§ STUDY MATERIAL:
================
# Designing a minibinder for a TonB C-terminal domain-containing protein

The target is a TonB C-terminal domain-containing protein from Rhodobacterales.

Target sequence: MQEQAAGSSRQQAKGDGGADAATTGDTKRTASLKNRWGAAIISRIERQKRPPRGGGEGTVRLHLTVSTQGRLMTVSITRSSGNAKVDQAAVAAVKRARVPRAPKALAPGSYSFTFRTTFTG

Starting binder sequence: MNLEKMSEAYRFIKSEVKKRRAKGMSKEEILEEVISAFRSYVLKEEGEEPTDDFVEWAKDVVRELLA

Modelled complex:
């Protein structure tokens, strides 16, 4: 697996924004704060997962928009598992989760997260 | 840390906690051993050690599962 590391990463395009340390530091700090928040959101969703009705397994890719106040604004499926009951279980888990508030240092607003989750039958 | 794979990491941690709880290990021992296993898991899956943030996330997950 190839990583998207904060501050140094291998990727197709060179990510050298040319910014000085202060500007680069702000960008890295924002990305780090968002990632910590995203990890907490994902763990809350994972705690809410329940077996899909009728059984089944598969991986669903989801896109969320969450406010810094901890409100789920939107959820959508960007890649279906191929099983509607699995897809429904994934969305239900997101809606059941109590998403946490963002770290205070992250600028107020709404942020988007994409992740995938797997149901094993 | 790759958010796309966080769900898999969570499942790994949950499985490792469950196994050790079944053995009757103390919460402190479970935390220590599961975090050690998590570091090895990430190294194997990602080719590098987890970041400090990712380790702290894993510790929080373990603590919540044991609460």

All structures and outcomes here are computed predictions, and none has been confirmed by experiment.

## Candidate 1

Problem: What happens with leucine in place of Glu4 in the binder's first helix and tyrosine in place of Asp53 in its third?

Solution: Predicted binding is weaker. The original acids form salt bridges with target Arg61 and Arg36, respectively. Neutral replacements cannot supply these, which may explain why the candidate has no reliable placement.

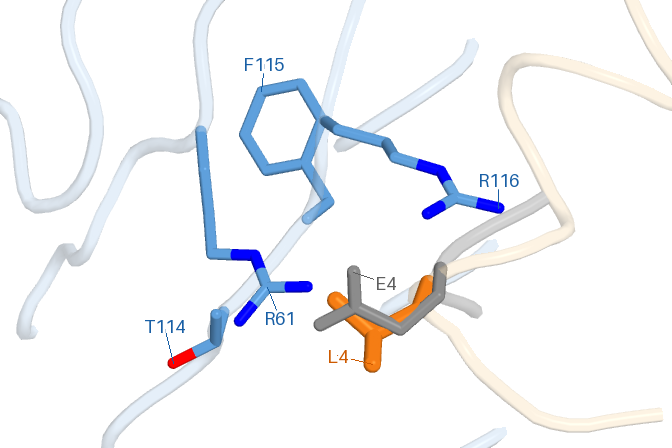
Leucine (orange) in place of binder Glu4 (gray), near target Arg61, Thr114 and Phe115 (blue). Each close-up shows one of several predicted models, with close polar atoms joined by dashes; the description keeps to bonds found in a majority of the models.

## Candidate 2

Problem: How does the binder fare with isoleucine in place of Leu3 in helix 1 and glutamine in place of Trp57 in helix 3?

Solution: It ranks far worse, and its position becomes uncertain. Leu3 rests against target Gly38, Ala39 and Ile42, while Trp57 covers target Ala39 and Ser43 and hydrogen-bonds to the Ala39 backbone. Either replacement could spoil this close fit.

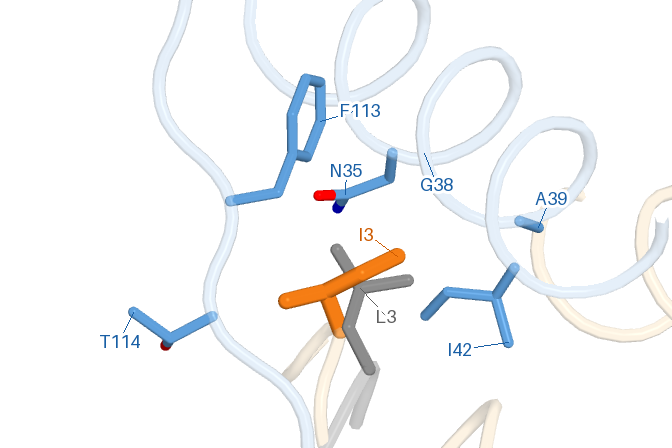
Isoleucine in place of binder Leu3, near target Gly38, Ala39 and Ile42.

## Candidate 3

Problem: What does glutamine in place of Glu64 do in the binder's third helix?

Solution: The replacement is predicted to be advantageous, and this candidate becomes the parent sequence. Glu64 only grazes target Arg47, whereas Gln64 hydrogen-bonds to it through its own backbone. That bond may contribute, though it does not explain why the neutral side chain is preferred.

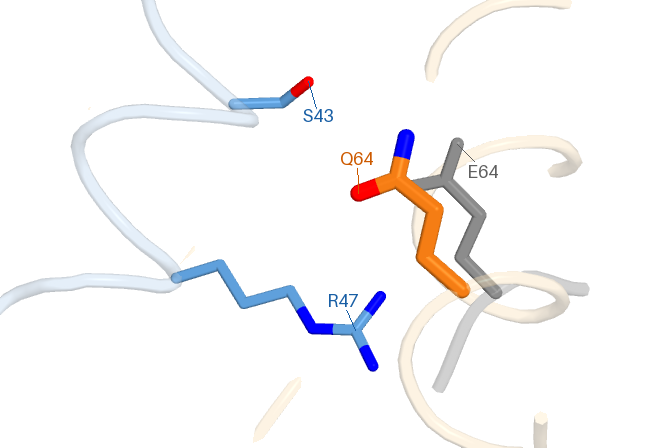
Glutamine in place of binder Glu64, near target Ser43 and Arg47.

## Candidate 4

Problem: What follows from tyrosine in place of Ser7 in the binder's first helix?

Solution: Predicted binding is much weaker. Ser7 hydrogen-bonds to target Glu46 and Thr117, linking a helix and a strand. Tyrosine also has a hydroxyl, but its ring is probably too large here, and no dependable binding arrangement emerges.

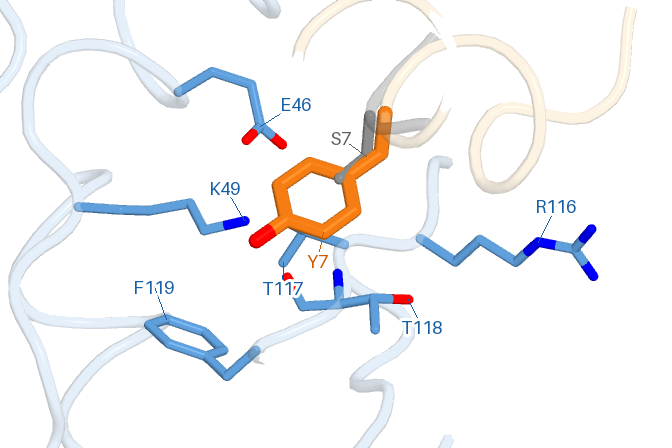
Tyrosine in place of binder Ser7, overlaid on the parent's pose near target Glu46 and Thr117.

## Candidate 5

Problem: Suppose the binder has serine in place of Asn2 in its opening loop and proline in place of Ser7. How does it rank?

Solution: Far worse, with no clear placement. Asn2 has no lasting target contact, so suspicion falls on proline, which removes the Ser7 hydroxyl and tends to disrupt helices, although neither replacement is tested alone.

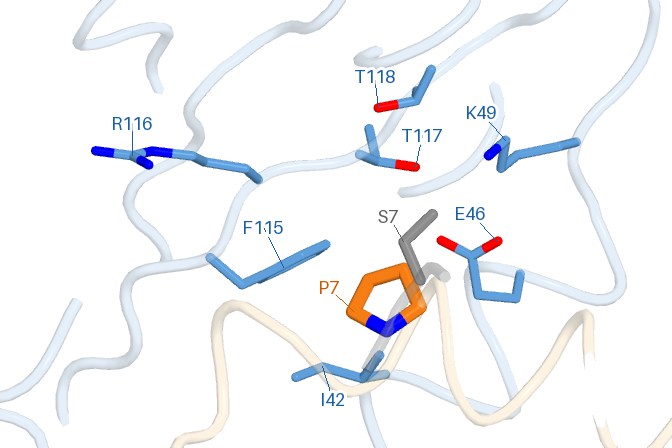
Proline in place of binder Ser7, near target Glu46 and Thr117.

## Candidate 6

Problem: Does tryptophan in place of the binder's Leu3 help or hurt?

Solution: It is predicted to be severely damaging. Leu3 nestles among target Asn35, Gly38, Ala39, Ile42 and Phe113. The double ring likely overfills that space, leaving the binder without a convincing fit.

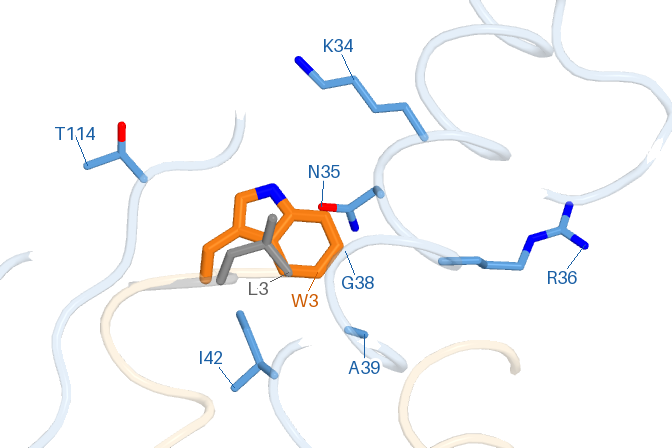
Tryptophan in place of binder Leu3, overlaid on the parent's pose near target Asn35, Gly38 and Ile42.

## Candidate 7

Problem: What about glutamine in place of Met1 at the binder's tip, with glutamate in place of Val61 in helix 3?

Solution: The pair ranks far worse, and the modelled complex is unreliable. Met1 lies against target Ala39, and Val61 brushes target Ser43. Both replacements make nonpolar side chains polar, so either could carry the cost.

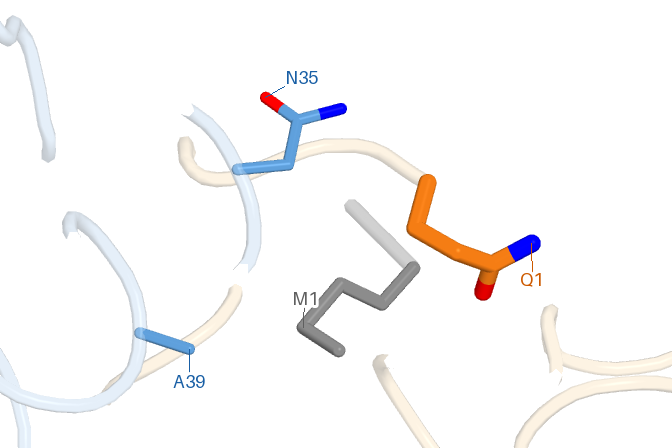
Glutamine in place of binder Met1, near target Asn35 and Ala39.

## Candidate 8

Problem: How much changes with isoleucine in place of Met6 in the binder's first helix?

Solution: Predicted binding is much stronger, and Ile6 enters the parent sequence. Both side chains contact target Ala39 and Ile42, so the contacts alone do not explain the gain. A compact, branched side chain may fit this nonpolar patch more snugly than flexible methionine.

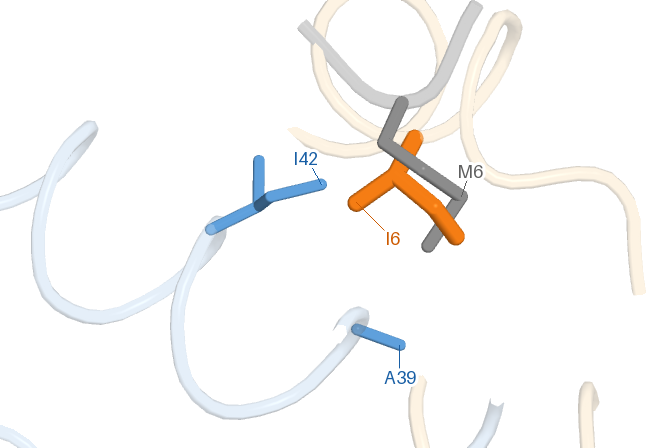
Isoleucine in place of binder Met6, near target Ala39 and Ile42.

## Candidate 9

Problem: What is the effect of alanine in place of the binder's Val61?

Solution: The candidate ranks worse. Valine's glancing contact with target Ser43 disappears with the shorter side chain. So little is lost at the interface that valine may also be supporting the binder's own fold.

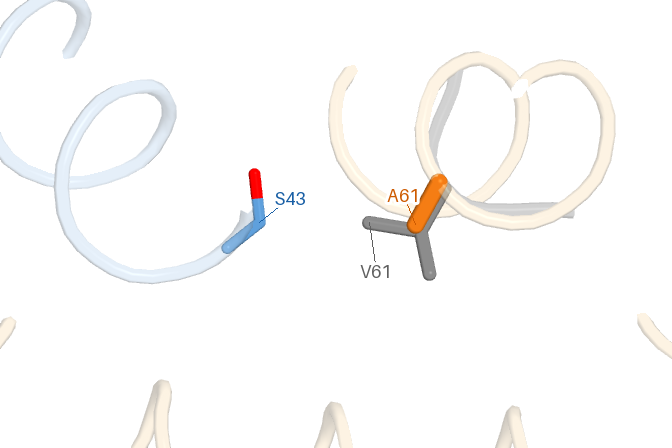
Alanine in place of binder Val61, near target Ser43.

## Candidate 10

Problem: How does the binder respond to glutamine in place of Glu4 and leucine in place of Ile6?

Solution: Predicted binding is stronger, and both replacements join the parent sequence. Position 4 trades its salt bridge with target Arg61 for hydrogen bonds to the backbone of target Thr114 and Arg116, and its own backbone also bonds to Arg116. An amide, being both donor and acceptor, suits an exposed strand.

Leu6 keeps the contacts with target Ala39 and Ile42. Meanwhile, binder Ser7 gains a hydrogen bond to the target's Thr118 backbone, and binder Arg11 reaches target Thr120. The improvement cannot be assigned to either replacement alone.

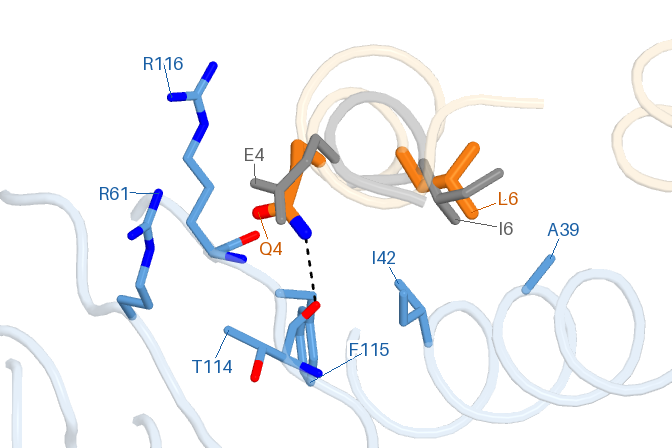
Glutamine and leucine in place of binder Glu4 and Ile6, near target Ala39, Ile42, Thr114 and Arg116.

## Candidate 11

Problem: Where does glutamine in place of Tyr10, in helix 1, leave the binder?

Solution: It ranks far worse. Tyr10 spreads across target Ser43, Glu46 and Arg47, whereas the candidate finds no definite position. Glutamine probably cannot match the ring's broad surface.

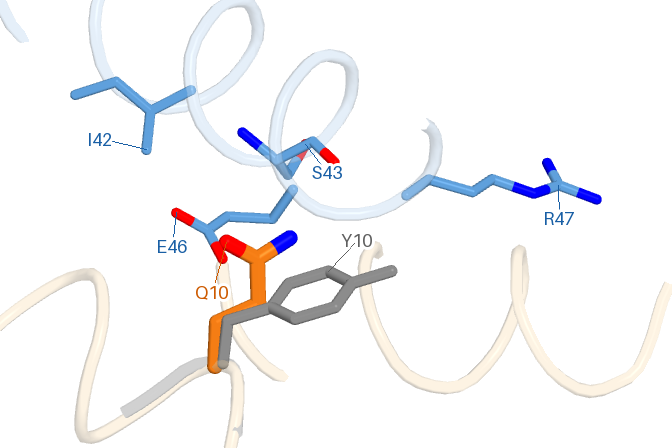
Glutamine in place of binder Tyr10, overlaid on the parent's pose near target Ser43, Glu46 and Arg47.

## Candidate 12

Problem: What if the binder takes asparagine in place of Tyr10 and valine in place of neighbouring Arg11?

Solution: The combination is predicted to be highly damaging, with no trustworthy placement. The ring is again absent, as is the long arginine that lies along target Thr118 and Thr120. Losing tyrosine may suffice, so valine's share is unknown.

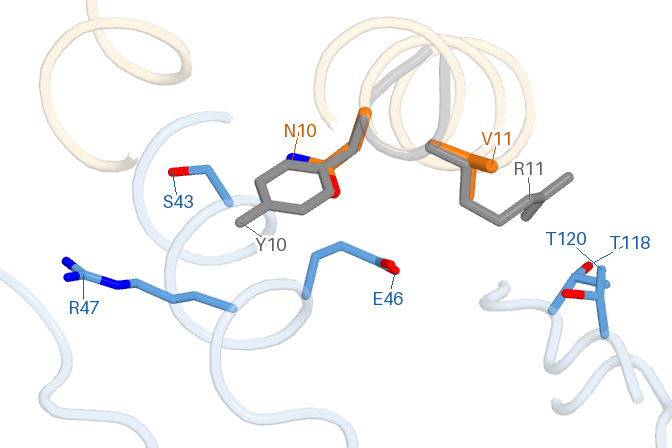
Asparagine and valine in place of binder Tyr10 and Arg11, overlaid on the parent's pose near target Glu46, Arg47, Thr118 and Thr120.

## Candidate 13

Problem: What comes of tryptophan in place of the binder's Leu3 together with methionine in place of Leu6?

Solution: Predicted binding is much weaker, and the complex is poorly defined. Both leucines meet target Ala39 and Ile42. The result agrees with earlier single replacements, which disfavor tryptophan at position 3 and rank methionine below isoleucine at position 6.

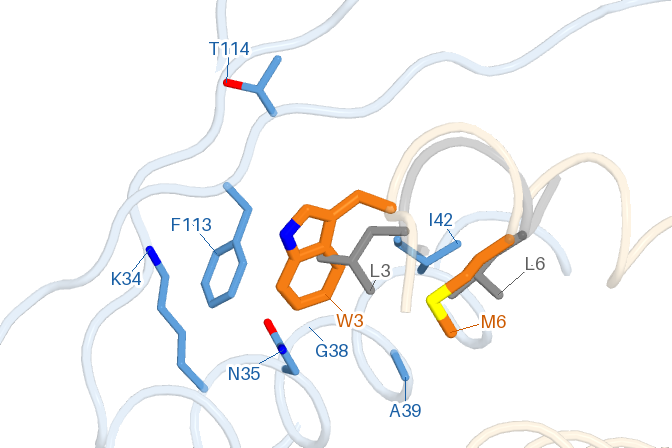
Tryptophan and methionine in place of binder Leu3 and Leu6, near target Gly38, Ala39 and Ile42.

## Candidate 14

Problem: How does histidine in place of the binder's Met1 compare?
================
§ PROBLEM DESCRIPTION:
The number of lines above where the word "backbone" occurs, and only that number, is the answer.

§ REPLY:
4